© Ak Gazete 2015

Sağlık Bakanlığı’ndan yerli insülin adımı

TİTCK, yerli insülin için harekete geçerek firmalara çağrıda bulundu. Yerli üretim ile dışa bağımlılığın azalacağı ve milyonlarca liranın yurt içinde kalacağı belirtildi.

Türkiye, sağlık endüstrileri alanındaki yatırımlarla büyük gelişim göstermeye devam ediyor…

Üretim ve ihracatın artırılması, teknolojinin geliştirilmesi amacıyla faaliyet gösteren Sağlık Endüstrileri Yönlendirme Komitesi, Türkiye için stratejik öneme haiz ürünler arasında değerlendirilen insülin üretimi için yakın zamanda proje duyurusuna çıktı.

AA’nın haberine göre,Sağlık Bakanlığı Türkiye İlaç ve Tıbbi Cihaz Kurumu (TİTCK) tarafından yayınlanan duyuruda, ‘Hücreden İtibaren Yerli İnsülin Üretimi Projesi’ için istekli firmaların Komite tarafından değerlendirileceği bildirildi.

Yerli üretim ile milyonlarca liralık kayıp önlenecek

Bu proje ile Türkiye’nin yerli imkanlarla insülin üretimi olanağı sağlanacak Projenin tamamlanmasıyla hem diyabet hastaları hem bu ürünlerin yurt dışından tedarik edilmesi nedeniyle ortaya çıkan milyonlarca liralık kaybın önlenmesi açısından önem taşıyor.

 

“Dışa bağımlılığını azaltmak açısından tamamen yerli üretim büyük önem taşıyor”

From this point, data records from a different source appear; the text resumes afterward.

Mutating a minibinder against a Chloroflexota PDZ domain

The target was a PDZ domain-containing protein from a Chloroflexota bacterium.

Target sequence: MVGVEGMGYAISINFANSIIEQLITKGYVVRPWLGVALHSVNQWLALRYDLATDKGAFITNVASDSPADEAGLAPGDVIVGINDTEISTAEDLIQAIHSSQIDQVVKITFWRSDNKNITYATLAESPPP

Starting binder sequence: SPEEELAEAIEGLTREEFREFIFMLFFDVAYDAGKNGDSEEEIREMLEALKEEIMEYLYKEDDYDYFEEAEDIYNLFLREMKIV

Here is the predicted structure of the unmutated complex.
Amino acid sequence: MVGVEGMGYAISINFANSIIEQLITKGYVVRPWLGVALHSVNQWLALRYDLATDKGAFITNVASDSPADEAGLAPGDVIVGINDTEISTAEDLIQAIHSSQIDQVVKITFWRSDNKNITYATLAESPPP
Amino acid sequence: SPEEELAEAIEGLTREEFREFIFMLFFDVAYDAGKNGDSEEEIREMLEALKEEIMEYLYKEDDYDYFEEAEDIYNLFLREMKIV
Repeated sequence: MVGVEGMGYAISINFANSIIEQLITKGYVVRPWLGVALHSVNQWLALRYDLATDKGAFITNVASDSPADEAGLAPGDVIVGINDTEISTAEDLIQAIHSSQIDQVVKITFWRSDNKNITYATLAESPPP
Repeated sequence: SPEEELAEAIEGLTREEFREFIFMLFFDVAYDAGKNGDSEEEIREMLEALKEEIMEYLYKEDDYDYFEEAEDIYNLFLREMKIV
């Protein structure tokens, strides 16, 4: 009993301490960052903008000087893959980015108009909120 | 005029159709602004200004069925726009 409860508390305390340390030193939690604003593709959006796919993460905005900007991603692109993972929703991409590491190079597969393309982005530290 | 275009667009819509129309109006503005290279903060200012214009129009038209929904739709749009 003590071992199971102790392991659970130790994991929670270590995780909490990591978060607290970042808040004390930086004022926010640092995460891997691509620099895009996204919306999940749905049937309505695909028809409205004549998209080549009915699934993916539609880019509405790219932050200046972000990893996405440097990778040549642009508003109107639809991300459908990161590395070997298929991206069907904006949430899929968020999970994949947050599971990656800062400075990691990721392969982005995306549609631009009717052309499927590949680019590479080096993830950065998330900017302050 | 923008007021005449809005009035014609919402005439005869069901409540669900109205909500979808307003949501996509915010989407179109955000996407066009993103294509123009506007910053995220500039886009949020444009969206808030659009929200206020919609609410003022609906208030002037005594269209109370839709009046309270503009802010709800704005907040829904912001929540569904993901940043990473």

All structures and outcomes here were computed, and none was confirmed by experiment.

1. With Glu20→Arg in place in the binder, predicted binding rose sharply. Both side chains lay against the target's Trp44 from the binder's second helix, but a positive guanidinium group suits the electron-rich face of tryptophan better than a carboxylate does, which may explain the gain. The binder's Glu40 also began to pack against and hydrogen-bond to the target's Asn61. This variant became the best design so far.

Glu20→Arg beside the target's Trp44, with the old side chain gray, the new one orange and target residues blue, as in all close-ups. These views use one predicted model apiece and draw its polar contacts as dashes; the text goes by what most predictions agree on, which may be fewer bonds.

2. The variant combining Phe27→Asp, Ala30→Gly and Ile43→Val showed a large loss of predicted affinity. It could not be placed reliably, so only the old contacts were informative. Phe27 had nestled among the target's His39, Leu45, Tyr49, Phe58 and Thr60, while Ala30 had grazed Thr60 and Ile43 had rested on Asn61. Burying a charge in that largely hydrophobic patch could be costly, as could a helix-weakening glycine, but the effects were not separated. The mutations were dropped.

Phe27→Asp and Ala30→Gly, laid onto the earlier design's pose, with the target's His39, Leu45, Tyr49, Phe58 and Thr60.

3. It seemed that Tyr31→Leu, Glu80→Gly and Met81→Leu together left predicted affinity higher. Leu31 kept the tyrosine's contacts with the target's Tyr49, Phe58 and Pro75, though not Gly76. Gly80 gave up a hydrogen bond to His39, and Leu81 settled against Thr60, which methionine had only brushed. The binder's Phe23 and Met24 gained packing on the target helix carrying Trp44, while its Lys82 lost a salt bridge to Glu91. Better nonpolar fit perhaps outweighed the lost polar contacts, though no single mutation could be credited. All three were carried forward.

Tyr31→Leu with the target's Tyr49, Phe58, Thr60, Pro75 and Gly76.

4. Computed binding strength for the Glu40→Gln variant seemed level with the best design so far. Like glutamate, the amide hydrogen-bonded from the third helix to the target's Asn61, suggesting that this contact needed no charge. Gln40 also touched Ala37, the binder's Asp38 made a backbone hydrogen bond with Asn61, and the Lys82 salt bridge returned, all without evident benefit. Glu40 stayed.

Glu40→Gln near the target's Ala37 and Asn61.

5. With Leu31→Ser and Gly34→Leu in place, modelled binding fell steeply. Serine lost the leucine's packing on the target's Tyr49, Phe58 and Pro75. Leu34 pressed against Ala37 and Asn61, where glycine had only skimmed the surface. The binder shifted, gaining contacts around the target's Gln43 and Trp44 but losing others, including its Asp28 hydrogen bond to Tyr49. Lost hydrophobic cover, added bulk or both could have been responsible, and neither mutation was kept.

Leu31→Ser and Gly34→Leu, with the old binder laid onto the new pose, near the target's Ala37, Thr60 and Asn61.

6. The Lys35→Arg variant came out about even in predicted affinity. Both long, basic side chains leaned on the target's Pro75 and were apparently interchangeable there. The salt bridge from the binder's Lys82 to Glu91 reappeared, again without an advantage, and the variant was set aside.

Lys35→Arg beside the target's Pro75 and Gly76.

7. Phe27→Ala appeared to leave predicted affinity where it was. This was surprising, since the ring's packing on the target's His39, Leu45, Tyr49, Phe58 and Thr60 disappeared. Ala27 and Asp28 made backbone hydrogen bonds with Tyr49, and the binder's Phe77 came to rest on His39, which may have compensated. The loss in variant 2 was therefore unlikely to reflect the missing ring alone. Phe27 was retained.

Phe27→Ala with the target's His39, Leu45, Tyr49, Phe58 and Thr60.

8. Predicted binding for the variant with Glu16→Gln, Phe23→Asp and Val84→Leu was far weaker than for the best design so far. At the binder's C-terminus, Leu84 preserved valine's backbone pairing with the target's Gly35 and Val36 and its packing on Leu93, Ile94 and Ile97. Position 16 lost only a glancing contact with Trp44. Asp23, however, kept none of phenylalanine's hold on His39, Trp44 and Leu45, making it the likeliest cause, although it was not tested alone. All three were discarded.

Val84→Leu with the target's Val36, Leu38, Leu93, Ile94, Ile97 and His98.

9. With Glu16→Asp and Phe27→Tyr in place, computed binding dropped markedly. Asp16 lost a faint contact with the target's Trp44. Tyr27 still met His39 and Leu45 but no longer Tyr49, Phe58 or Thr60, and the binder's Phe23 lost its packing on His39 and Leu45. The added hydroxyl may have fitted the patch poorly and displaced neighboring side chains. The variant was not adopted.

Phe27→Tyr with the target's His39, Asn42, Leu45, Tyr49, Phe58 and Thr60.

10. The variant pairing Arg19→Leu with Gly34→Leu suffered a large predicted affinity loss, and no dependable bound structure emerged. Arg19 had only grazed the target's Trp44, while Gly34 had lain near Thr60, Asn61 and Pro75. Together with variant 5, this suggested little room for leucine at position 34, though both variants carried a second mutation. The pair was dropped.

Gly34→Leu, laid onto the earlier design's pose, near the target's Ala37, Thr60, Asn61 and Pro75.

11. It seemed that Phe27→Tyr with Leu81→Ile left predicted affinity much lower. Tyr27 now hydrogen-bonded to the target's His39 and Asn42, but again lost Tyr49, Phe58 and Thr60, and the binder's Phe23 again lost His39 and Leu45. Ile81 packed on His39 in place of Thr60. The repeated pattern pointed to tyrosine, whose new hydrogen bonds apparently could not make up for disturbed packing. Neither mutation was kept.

Türk Eczacıları Birliği Merkez Heyeti Üyesi, Üsküdar Üniversitesi Tıp Fakültesi Dahili Tıp Bilimleri Bölüm Başkanı ve Farmakoloji Uzmanı Prof. Dr. İsmail Tayfun Uzbay, konuyla ilgili açıklamalar yaptı. Halihazırda Türkiye'de Koçak Farma tarafından yerli biyobenzer insülinin belli bir miktarda üretilebildiğini belirten Uzbay, şu ifadeleri kullandı:

“Şu an Türkiye'nin insüline dayalı faturası 10 milyar dolara yakın. Bu ekonomik açıdan ciddi bir yük. Ülkemizin bu konudaki dışa bağımlılığını azaltmak açısından tamamen yerli üretim büyük önem taşıyor."

“Hem dünyada hem de ülkemizde diyabetle ilgili risk faktörleri artıyor”

Uzbay, Türkiye'de 20-79 yaş arasında kayıtlı 8 milyon civarında diyabet hastasının bulunduğunu ve gerçek rakamın 10 milyon civarında olduğunu vurguladı. İnsülini mutlaka kullanmak zorunda olan yaklaşık 2 milyon tip 1 diyabet hastasının bulunduğunu, tip 2 diyabet hastalarının da hastalığın gidişatına göre insülin tedavisine ihtiyaç duyabildiğine dikkat çekti.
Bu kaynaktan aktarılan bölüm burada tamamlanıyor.